В этом случае разборка за власть между Борисом и Святополком перерастала в войну между Русью и Польшей. А в глазах всей страны узурпатором выглядел бы именно Борис, поскольку завещания Владимир не оставил и официально любимого сына наследником не провозгласил. Пожелания в ближнем кругу доверенных лиц в счет не шли.

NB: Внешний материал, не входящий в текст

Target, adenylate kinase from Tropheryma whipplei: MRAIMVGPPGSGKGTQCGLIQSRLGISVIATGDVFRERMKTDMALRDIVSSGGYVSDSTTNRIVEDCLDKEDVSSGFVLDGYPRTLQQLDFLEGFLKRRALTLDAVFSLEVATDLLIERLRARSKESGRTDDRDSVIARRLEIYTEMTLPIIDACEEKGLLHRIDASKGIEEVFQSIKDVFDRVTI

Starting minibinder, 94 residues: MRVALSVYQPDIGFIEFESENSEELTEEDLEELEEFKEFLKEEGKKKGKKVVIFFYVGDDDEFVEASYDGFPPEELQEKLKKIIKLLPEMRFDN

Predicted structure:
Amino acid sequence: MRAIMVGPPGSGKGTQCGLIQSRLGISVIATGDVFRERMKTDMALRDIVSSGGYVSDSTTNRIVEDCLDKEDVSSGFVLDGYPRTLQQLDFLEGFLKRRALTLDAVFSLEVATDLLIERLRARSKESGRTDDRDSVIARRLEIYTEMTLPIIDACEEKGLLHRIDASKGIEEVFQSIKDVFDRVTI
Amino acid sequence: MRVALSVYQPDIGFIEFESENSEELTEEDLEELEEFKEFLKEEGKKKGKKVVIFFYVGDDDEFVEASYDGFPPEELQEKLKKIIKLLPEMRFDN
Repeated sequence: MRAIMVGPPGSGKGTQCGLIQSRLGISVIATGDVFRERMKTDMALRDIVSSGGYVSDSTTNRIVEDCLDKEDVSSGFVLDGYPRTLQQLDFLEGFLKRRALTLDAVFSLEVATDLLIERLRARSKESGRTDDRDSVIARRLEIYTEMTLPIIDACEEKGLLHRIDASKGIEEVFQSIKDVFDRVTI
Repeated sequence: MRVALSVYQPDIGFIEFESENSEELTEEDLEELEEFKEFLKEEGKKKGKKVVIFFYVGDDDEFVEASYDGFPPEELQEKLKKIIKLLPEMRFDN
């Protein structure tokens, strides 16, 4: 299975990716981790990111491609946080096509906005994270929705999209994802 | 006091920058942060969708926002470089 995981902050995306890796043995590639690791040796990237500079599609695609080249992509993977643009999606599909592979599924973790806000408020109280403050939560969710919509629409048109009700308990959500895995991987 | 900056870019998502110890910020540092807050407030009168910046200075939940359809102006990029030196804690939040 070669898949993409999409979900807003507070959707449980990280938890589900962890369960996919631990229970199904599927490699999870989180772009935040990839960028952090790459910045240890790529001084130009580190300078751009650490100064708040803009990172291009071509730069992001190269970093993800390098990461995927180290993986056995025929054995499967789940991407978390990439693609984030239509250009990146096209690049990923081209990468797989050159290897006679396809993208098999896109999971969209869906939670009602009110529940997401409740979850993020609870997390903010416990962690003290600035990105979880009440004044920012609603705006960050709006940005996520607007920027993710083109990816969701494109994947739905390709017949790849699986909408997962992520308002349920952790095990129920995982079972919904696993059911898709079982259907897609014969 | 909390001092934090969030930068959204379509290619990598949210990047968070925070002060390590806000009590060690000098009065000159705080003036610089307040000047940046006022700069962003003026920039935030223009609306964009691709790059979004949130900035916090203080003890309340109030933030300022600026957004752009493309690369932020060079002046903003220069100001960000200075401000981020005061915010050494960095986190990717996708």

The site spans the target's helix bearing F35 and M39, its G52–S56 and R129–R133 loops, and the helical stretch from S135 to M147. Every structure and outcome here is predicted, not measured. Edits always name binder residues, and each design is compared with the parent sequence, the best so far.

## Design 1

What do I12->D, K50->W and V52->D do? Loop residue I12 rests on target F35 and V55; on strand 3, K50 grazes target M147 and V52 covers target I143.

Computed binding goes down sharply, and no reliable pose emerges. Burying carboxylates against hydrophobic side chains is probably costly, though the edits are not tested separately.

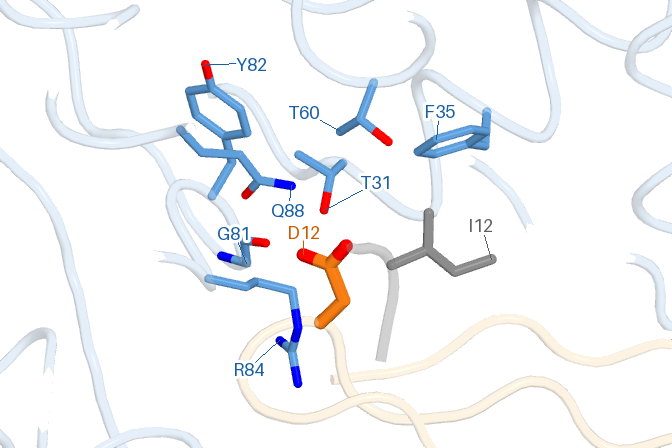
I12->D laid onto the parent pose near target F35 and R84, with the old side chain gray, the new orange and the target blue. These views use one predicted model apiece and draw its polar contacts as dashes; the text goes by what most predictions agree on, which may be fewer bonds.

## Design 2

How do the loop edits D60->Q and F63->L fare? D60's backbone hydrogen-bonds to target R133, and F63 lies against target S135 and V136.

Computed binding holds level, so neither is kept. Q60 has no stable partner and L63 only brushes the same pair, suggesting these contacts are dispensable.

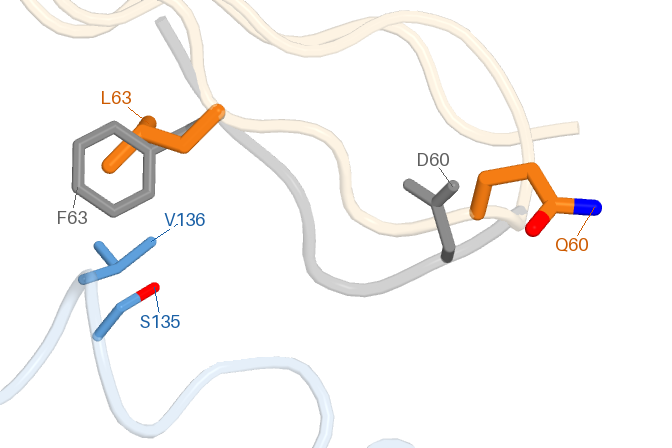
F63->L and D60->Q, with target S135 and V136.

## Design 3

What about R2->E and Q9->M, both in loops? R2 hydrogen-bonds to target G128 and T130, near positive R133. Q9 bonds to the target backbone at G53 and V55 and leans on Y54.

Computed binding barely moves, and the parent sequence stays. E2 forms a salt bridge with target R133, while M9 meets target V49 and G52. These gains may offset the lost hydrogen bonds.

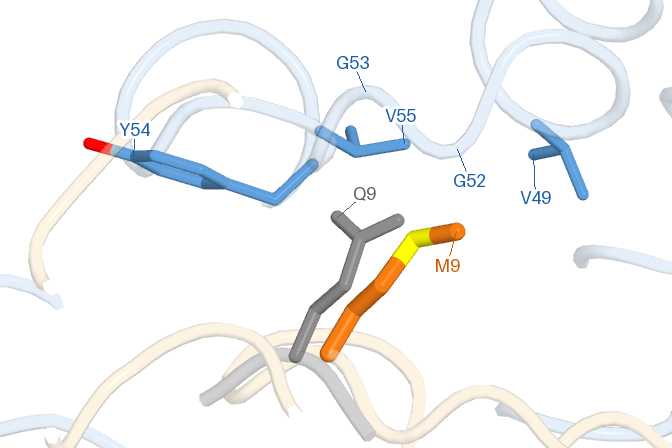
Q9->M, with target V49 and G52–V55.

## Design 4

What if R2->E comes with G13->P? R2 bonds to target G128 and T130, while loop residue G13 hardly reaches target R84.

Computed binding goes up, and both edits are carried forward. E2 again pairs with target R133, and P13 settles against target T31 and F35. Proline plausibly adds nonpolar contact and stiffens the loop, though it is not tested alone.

К тому же победа над Святополком для Бориса, по большому счету, ничего не решала, ибо на горизонте уже вырисовывался следующий претендент на престол: Ярослав Новгородский. Он, как и Святополк, имел по закону гораздо больше прав на Киев, чем Борис. К тому же, в отличие от Святополка он мог рассчитывать на поддержку остальных своих братьев. Тот же правдолюбец Мстислав Тмутараканский первым пошел бы на помощь старшему брату восстанавливать попранную справедливость. Борис же в лучшем случае мог рассчитывать лишь на помощь единоутробного брата Глеба. Но Муром – это не Новгород, не Псков и не остальная Русь. Против мощной коалиции из остальных сыновей Владимира детям царевны Анны не выстоять. Единственным шансом изменить соотношение сил было заручиться поддержкой грозного базилевса Василия Болгаробойцы.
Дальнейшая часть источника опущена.